The current incarnation of the team began in the 1949 WIFU season as the Edmonton Eskimos under head coach Annis Stukus, for whom the CFL's annual coach of the year award is named. The team played home games at Clarke Stadium and quickly saw success under quarterback Jackie Parker and running back Johnny Bright, winning the Grey Cup three years in a row from 1954 to 1956. The team did not win the Grey Cup again until 1975, the longest drought in team history. The team moved to Commonwealth Stadium in 1978.

The team won five consecutive Grey Cups (1978–82), led by superstar quarterbacks Warren Moon and Tom Wilkinson and head coach Hugh Campbell. After a brief absence, Campbell returned to the team in 1986 and worked for Edmonton in an administrative capacity until his retirement in 2006. This five-year dynasty, followed by the dominance of the city's NHL team the Edmonton Oilers, led the city to be nicknamed the "City of Champions" in the 1980s. Edmonton made it to nine Grey Cups in a ten-year span from 1973 to 1982.

In the 1980s and 90s the team's marquee player was Gizmo Williams who still holds many CFL records in punt and kickoff returns and was a key part in Grey Cup victories in 1987 and 1993 under head coach Ron Lancaster. During this period the team was also known for its stellar defensive line, with future Canadian Football Hall of Famers like Danny Kepley and Danny Bass winning Defensive Player of the Year Awards and Willie Pless winning the trophy a record five times.

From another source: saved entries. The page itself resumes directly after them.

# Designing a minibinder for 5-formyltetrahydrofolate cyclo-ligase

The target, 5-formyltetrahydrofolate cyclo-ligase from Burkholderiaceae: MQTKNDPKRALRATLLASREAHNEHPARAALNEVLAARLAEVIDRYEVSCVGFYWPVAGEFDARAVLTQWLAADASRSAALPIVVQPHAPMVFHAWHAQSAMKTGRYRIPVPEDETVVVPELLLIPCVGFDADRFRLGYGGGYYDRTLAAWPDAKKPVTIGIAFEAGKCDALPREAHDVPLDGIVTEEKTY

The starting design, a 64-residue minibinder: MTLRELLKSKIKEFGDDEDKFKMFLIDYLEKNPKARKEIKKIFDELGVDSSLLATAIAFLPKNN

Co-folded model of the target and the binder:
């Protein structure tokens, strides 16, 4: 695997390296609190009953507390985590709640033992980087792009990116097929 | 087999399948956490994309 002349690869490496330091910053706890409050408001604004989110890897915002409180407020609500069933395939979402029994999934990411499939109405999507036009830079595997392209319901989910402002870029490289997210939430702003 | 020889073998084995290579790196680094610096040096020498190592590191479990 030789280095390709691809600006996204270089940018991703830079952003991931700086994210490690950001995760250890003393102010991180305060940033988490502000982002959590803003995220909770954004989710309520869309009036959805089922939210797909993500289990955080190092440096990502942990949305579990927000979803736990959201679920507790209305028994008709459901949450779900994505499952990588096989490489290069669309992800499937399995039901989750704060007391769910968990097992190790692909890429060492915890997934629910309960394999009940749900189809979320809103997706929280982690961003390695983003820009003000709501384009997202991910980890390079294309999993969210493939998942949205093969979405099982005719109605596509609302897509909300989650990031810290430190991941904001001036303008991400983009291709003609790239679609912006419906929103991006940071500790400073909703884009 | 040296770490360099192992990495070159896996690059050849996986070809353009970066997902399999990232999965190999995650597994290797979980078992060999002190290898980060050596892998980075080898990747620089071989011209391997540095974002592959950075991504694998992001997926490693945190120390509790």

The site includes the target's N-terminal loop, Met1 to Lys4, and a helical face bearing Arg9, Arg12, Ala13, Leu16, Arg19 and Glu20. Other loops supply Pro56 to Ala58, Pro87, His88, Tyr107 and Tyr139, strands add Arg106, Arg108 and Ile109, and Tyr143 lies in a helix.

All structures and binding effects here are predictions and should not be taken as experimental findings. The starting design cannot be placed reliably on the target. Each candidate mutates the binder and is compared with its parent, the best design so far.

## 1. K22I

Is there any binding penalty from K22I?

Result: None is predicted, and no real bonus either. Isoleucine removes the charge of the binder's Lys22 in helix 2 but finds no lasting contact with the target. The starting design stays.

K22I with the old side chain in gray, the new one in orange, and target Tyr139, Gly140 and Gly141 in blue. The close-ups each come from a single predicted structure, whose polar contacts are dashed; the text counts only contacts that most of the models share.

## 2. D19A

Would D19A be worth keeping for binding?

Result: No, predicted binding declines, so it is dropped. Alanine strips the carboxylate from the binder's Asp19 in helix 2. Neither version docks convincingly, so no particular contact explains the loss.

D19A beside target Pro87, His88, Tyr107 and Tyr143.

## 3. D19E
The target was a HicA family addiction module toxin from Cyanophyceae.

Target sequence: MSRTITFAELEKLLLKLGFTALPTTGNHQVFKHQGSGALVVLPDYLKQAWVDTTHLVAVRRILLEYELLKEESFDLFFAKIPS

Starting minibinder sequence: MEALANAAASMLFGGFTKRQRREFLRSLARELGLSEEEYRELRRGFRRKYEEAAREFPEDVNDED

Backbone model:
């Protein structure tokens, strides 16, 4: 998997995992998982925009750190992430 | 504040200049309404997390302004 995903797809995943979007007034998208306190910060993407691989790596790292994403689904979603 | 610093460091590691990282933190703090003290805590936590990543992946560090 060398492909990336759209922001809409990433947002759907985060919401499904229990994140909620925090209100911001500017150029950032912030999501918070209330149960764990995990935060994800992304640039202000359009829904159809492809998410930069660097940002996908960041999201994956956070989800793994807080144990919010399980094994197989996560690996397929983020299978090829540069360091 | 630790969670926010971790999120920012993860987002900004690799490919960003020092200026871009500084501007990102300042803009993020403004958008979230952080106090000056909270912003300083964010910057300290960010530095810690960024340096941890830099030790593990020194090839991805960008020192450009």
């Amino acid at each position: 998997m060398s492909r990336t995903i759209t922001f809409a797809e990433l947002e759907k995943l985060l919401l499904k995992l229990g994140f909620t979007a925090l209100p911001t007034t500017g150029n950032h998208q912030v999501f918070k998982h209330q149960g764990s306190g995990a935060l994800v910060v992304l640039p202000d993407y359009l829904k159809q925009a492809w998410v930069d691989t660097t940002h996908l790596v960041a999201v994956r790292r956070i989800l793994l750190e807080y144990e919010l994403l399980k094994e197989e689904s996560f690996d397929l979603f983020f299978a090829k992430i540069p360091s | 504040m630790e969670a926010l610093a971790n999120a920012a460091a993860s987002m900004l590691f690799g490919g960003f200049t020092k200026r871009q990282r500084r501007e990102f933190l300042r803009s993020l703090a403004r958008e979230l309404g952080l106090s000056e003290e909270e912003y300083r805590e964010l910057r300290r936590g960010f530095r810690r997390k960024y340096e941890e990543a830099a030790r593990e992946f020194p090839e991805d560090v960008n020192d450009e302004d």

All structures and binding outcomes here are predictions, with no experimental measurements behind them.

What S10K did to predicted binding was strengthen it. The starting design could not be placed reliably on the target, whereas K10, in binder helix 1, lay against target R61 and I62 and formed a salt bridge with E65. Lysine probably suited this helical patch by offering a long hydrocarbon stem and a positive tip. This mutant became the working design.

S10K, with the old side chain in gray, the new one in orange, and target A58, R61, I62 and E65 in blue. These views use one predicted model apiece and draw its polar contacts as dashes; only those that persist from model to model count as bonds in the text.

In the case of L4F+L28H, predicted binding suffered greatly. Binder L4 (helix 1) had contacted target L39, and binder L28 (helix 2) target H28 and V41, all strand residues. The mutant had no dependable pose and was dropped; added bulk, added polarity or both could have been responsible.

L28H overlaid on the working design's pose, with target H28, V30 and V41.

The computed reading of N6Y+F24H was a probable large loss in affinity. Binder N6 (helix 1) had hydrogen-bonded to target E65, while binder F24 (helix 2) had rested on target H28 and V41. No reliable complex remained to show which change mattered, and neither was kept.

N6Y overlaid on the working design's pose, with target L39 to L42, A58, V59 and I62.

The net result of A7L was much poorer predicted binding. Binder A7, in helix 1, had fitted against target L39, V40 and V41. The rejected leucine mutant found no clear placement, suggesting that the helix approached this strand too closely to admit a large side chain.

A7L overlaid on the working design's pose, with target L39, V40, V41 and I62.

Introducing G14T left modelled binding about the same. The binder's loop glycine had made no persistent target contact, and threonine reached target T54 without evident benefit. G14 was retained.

After winning the Grey Cup in both 2003 and 2005, under quarterback Ricky Ray, who is Edmonton's all-time leader in passing yards, the team missed the playoffs the following year, for the first time in 34 years, a North American professional sport record. This led to a ten-year Grey Cup drought. After a gap of ten years, Edmonton won the Grey Cup again in 2015, under the leadership of quarterback Mike Reilly, their most recent championship.

In 2020 pressure mounted from team sponsors such as Belairdirect, Boston Pizza, and Sports Interaction, a First Nations–owned betting company, for the team to change their name. The term Eskimo is a term historically placed on Inuit. The team officially dropped all use of the word "Eskimo" from the team on July 21, 2020. In response, the team temporarily rebranded as the "Edmonton Football Team" or, secondarily, the "EE Football Team", confirming their plan was to rebrand with a nickname starting with "E" to continue the use of at least some of their branding, most notably the interlocked double-E logo. This move was supported by multiple Indigenous groups, including the Inuit Tapiriit Kanatami, a group representing over 60,000 Inuit across Canada. On June 1, 2021, the team formally announced that the new Edmonton team name would be the Edmonton Elks, a name used by the Edmonton football club of 1922.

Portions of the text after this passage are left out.